WORK INSTRUCTION: Repeat word for word the opening stretch of the entries, from the first line through the line containing "In silico complex, binder".

[RECORDS FOR THIS EXERCISE Boundary: Start]

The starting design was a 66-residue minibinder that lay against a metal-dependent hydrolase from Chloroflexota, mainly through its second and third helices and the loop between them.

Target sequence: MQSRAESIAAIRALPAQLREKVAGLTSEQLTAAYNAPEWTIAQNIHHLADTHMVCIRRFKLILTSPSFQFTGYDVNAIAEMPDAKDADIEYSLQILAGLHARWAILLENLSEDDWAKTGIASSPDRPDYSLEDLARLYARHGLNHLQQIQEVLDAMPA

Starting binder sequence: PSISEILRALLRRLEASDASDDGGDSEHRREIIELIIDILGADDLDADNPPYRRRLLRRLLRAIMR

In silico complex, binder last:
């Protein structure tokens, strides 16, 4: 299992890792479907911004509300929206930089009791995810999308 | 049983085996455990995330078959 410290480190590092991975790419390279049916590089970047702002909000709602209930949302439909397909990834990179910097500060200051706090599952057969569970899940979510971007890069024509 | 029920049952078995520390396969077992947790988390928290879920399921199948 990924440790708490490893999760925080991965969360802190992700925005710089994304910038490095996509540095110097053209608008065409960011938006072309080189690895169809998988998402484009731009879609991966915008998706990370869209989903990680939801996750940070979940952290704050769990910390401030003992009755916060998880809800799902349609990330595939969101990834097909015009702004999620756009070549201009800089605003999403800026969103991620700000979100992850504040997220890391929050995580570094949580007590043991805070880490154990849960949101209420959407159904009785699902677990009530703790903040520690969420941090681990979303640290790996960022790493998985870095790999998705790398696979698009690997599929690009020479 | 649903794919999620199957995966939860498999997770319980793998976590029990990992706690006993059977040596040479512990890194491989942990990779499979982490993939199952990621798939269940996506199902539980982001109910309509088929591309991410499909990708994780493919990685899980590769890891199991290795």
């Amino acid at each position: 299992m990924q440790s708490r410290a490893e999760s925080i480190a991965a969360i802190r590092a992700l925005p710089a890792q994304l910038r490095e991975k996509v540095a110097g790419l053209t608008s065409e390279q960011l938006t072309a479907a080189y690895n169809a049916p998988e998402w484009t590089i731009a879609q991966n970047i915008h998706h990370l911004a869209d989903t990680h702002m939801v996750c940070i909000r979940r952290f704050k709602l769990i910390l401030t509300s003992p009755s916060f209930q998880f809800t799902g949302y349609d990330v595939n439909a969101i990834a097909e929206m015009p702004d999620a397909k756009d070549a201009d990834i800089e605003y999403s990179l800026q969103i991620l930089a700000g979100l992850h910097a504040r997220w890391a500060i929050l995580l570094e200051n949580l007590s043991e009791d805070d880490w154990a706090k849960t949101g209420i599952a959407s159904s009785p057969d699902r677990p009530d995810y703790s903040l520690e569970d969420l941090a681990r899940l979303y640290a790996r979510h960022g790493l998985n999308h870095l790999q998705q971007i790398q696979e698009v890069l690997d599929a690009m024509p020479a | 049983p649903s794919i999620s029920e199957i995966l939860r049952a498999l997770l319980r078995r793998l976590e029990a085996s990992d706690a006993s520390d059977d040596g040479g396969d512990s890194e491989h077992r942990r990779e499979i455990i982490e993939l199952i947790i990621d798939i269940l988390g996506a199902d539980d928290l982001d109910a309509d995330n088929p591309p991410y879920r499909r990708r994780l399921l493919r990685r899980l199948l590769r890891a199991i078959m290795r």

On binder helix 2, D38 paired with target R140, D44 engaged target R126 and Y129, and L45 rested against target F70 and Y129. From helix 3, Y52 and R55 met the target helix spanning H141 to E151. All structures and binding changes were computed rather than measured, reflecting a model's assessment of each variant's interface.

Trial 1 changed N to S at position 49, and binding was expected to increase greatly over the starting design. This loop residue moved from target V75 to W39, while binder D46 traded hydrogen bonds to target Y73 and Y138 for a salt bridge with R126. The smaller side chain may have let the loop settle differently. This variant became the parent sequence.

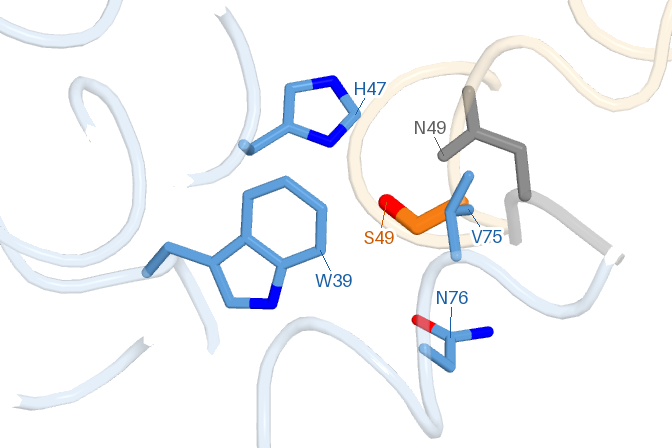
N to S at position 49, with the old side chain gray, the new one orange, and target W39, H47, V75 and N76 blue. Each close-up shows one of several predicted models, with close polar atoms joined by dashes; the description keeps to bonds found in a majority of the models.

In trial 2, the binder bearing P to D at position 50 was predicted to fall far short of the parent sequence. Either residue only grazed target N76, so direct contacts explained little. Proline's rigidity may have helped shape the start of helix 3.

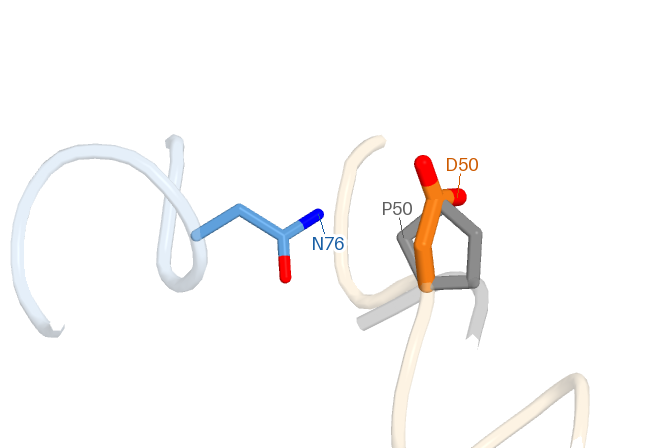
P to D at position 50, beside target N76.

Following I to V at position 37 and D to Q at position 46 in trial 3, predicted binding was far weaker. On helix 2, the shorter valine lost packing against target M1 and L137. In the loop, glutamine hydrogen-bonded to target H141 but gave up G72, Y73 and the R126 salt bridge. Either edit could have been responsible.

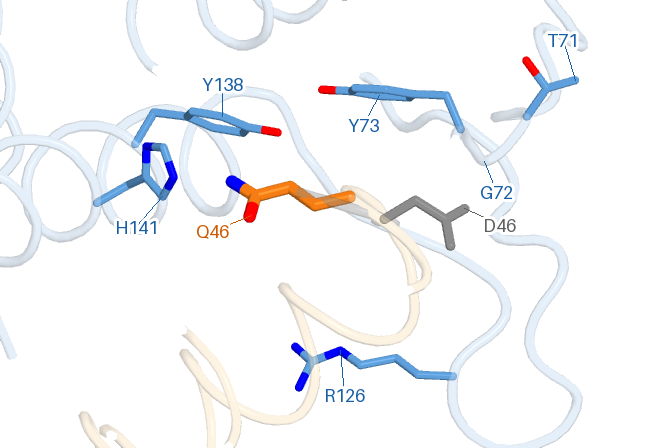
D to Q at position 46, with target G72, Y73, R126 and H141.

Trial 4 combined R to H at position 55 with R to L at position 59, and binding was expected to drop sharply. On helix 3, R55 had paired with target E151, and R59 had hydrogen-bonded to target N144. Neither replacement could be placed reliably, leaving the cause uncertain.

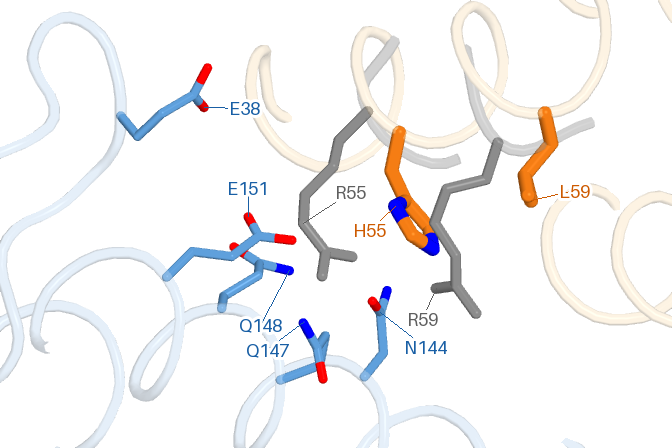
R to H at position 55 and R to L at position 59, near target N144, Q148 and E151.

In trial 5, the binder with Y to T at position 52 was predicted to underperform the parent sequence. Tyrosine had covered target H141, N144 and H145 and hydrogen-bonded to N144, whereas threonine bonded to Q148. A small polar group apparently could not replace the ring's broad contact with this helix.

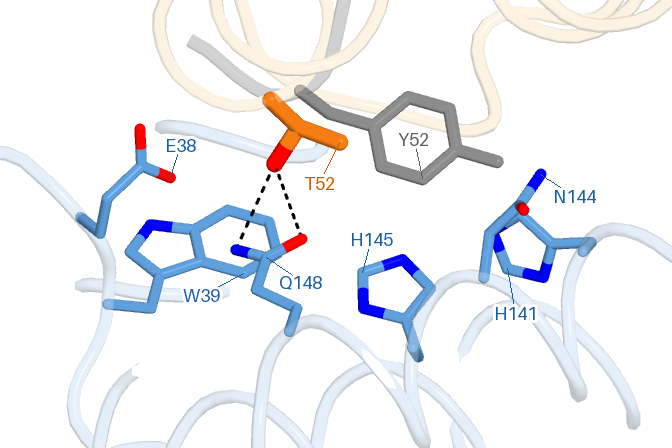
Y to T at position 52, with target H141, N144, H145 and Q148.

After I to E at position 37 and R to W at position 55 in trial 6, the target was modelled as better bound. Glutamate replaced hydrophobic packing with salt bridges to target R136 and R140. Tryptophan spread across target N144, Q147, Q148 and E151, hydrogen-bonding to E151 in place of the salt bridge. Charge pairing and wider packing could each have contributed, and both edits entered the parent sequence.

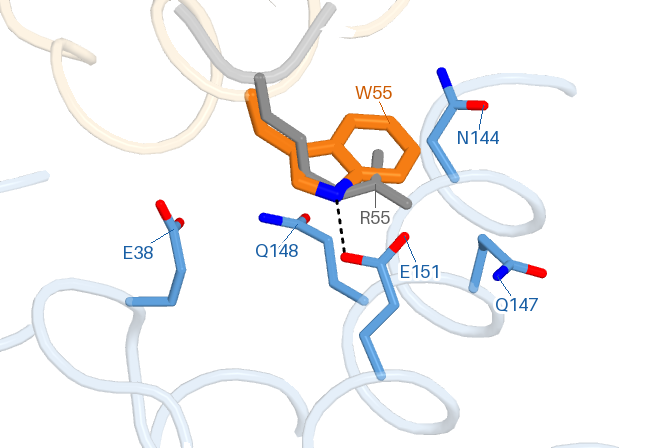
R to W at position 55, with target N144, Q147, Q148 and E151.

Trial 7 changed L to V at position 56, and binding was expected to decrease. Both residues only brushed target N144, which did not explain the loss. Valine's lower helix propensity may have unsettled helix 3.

[RECORDS FOR THIS EXERCISE Boundary: End]

SOLUTION TO THE PROBLEM:
The starting design was a 66-residue minibinder that lay against a metal-dependent hydrolase from Chloroflexota, mainly through its second and third helices and the loop between them.

Target sequence: MQSRAESIAAIRALPAQLREKVAGLTSEQLTAAYNAPEWTIAQNIHHLADTHMVCIRRFKLILTSPSFQFTGYDVNAIAEMPDAKDADIEYSLQILAGLHARWAILLENLSEDDWAKTGIASSPDRPDYSLEDLARLYARHGLNHLQQIQEVLDAMPA

Starting binder sequence: PSISEILRALLRRLEASDASDDGGDSEHRREIIELIIDILGADDLDADNPPYRRRLLRRLLRAIMR

In silico complex, binder last:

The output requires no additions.